Data in this exercise START

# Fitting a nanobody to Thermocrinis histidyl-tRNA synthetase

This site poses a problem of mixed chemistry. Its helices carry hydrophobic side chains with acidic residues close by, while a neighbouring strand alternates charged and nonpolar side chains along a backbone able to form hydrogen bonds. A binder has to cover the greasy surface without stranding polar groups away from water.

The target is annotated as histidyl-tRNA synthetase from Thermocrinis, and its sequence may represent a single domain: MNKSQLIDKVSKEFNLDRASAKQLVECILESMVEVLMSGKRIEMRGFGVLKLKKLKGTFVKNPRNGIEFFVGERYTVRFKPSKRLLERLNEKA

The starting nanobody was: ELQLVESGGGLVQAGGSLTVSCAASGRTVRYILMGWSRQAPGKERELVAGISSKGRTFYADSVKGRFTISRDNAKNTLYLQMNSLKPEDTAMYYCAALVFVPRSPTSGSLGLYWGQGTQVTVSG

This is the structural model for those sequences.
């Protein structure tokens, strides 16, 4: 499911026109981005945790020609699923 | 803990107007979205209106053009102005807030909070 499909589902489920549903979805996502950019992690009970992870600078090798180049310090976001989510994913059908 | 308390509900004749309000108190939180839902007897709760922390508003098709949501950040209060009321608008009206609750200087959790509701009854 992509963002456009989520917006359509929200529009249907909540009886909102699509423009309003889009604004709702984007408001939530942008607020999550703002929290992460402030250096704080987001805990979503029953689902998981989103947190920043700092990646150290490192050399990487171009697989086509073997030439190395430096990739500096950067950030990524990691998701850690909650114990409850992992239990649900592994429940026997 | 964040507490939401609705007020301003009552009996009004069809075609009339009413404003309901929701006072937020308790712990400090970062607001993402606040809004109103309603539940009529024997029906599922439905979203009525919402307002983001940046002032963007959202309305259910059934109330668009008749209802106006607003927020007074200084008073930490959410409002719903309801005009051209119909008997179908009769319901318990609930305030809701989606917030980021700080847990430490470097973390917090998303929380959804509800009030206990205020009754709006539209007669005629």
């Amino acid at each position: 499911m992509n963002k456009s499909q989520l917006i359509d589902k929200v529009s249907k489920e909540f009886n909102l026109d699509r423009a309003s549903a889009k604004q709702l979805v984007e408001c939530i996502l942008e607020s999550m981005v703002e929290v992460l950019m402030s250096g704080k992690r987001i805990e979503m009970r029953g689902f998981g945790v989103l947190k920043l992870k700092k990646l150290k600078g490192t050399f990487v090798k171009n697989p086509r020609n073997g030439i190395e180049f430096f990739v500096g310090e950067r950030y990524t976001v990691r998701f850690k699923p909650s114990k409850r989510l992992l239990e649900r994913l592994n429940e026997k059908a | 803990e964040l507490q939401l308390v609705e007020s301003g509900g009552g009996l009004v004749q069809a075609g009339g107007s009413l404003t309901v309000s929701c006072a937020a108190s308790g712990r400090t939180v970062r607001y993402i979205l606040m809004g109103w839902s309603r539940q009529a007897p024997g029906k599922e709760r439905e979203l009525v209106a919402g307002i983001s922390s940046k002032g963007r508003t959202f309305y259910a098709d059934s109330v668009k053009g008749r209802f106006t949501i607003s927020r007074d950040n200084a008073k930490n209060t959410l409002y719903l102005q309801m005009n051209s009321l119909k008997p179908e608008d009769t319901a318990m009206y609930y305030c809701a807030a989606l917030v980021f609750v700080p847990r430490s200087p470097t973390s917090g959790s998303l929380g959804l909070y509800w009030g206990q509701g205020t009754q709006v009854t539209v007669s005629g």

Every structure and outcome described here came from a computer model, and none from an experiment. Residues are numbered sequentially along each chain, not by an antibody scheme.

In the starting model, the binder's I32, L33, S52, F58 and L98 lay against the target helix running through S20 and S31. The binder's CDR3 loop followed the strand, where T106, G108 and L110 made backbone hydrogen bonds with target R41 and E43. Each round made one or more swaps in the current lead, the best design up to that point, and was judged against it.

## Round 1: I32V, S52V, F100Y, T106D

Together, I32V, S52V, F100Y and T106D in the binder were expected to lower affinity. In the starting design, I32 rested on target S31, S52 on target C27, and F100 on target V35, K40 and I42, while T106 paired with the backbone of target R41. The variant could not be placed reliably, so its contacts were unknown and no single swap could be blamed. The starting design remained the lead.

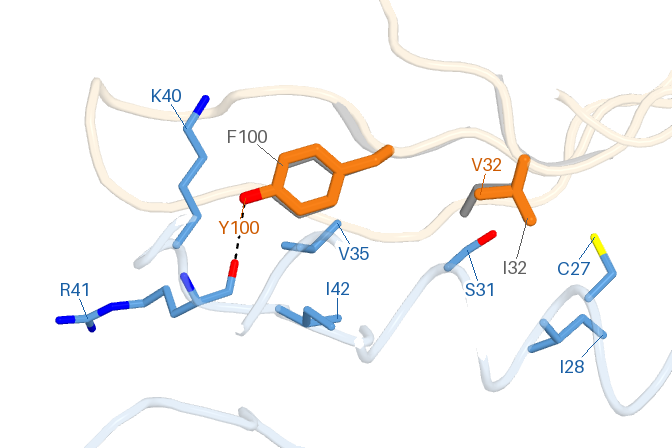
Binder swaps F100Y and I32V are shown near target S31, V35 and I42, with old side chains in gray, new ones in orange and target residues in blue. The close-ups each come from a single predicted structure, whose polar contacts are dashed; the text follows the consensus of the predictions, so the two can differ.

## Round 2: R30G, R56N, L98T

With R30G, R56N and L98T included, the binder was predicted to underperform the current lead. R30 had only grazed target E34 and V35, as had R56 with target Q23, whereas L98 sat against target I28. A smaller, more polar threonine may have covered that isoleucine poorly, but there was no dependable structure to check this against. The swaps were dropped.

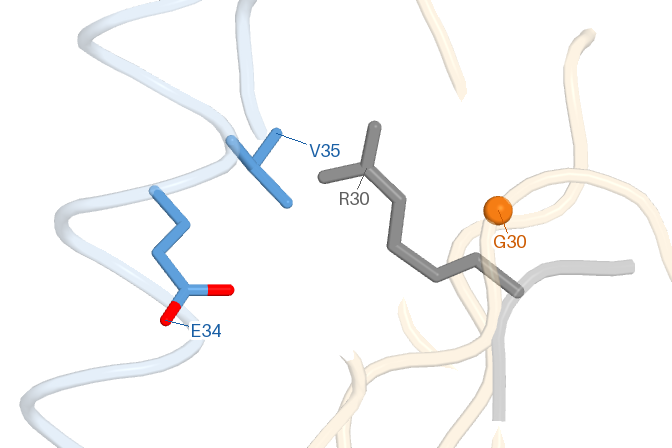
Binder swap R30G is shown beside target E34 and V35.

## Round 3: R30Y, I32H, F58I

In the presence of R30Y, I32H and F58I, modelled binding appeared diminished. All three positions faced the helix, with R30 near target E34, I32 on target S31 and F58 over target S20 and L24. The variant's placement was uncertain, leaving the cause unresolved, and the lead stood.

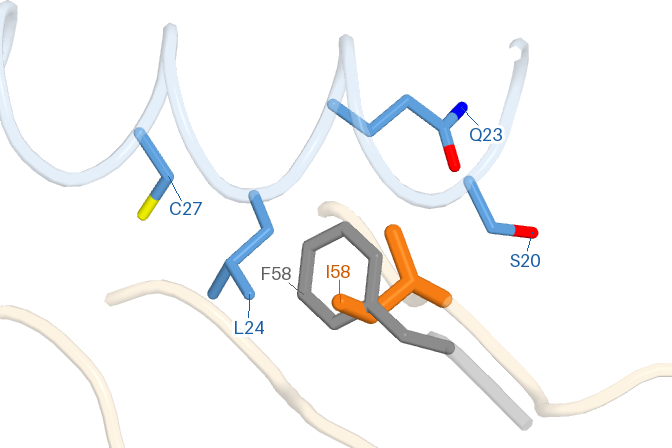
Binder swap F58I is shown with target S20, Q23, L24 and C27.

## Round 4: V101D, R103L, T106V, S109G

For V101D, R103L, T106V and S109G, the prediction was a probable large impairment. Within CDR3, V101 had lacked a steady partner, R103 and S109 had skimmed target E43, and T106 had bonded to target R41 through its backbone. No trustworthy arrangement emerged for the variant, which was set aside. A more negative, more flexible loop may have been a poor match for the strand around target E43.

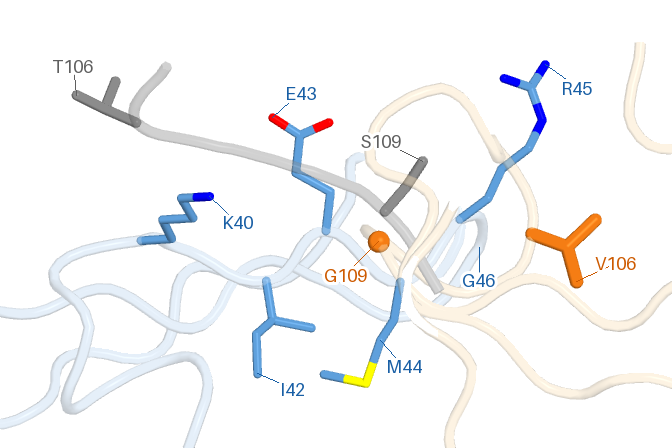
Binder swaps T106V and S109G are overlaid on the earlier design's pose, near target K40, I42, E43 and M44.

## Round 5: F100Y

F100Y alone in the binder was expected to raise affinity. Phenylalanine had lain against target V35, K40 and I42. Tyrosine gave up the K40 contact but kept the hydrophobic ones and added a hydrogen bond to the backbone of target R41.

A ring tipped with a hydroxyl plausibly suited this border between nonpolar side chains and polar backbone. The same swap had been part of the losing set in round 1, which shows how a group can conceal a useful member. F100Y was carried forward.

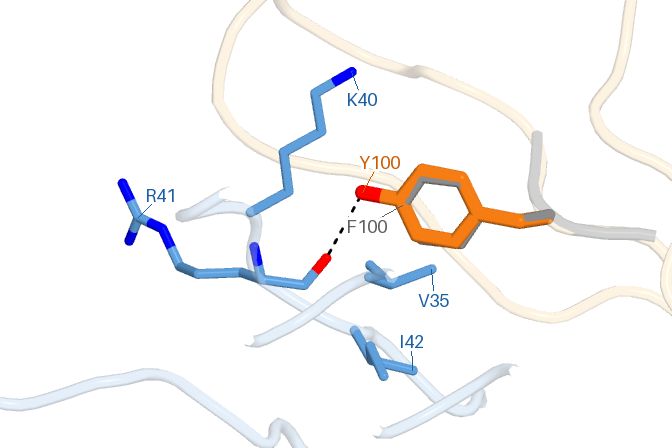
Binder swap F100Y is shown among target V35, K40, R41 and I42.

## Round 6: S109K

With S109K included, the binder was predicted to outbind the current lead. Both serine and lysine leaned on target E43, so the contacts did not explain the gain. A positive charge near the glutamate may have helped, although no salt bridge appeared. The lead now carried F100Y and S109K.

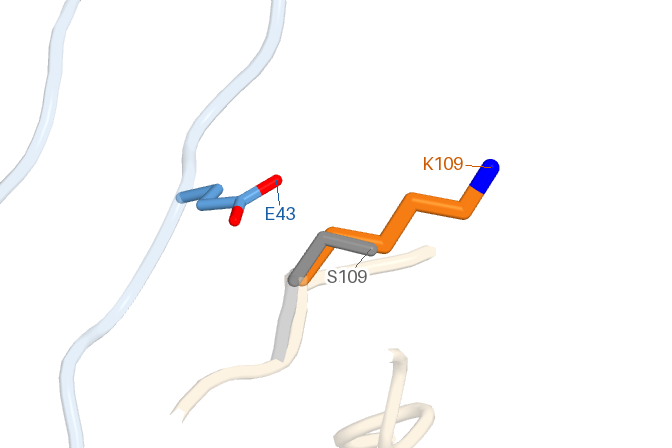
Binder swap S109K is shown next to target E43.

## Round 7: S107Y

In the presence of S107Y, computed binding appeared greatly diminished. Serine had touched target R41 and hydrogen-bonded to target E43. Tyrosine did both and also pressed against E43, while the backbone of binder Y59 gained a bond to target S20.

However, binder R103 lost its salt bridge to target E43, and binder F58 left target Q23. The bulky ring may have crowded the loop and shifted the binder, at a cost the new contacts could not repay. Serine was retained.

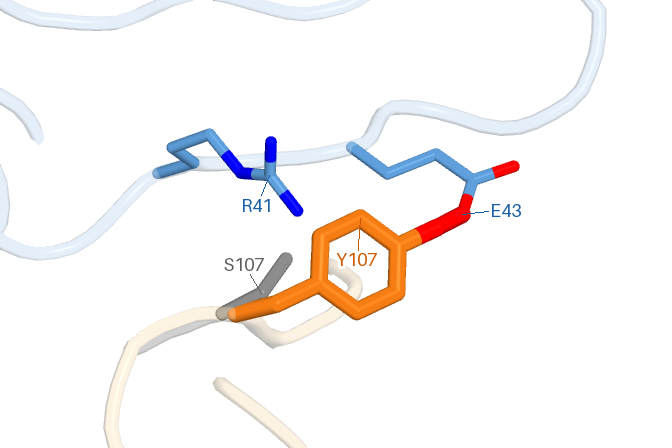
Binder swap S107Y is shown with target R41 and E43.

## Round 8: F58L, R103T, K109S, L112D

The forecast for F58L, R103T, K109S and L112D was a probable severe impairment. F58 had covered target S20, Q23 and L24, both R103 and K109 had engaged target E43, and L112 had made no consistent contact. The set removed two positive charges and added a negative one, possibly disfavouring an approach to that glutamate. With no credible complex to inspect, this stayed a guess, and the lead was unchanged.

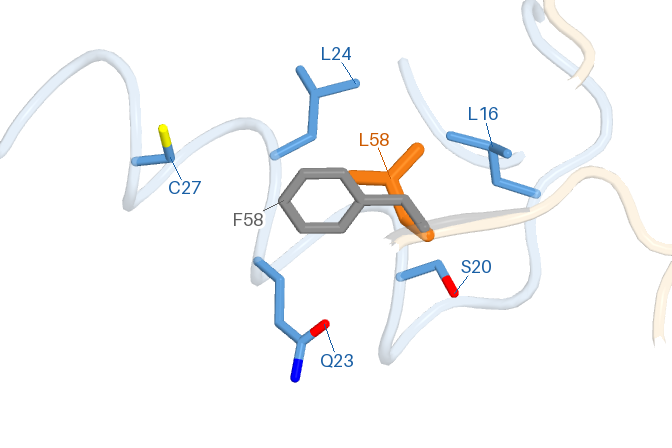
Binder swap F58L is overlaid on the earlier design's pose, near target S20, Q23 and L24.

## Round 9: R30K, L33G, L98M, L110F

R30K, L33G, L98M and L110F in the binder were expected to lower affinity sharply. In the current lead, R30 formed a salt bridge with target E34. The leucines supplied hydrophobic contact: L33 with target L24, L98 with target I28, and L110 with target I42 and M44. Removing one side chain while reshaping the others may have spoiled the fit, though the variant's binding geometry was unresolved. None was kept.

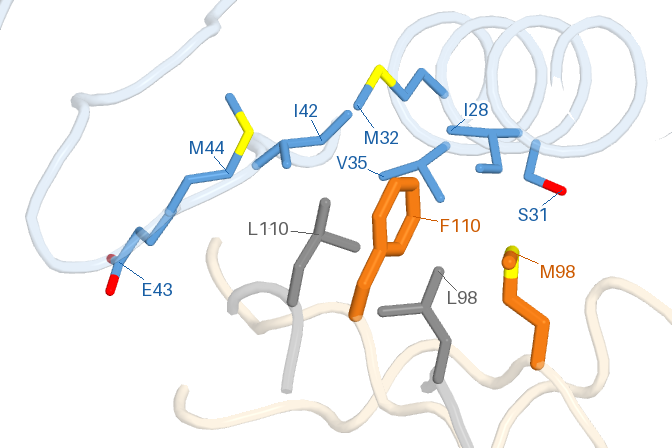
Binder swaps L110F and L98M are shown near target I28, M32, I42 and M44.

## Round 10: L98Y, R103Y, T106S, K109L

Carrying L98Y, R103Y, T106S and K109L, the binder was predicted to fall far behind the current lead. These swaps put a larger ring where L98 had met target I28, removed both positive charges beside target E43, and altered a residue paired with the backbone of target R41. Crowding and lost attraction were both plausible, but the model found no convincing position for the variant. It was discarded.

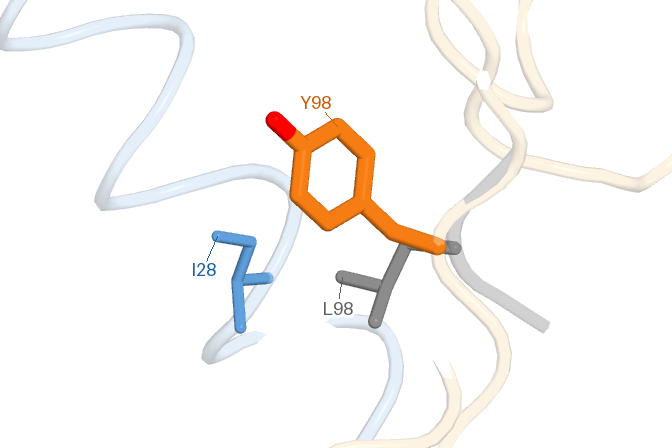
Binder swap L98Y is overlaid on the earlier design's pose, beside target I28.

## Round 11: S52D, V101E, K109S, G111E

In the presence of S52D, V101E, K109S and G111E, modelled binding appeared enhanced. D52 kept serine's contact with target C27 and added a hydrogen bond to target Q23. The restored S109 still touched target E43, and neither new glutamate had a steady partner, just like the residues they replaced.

Data in this exercise END

Directions for this task: Which part of the entries opens with the line containing "A ring tipped" and closes with the line containing "## Round 8: F58L, R103T, K109S, L112D"? Output that part exactly, ends included, pictures excluded.

Reply:
A ring tipped with a hydroxyl plausibly suited this border between nonpolar side chains and polar backbone. The same swap had been part of the losing set in round 1, which shows how a group can conceal a useful member. F100Y was carried forward.

Binder swap F100Y is shown among target V35, K40, R41 and I42.

## Round 6: S109K

With S109K included, the binder was predicted to outbind the current lead. Both serine and lysine leaned on target E43, so the contacts did not explain the gain. A positive charge near the glutamate may have helped, although no salt bridge appeared. The lead now carried F100Y and S109K.

Binder swap S109K is shown next to target E43.

## Round 7: S107Y

In the presence of S107Y, computed binding appeared greatly diminished. Serine had touched target R41 and hydrogen-bonded to target E43. Tyrosine did both and also pressed against E43, while the backbone of binder Y59 gained a bond to target S20.

However, binder R103 lost its salt bridge to target E43, and binder F58 left target Q23. The bulky ring may have crowded the loop and shifted the binder, at a cost the new contacts could not repay. Serine was retained.

Binder swap S107Y is shown with target R41 and E43.

## Round 8: F58L, R103T, K109S, L112D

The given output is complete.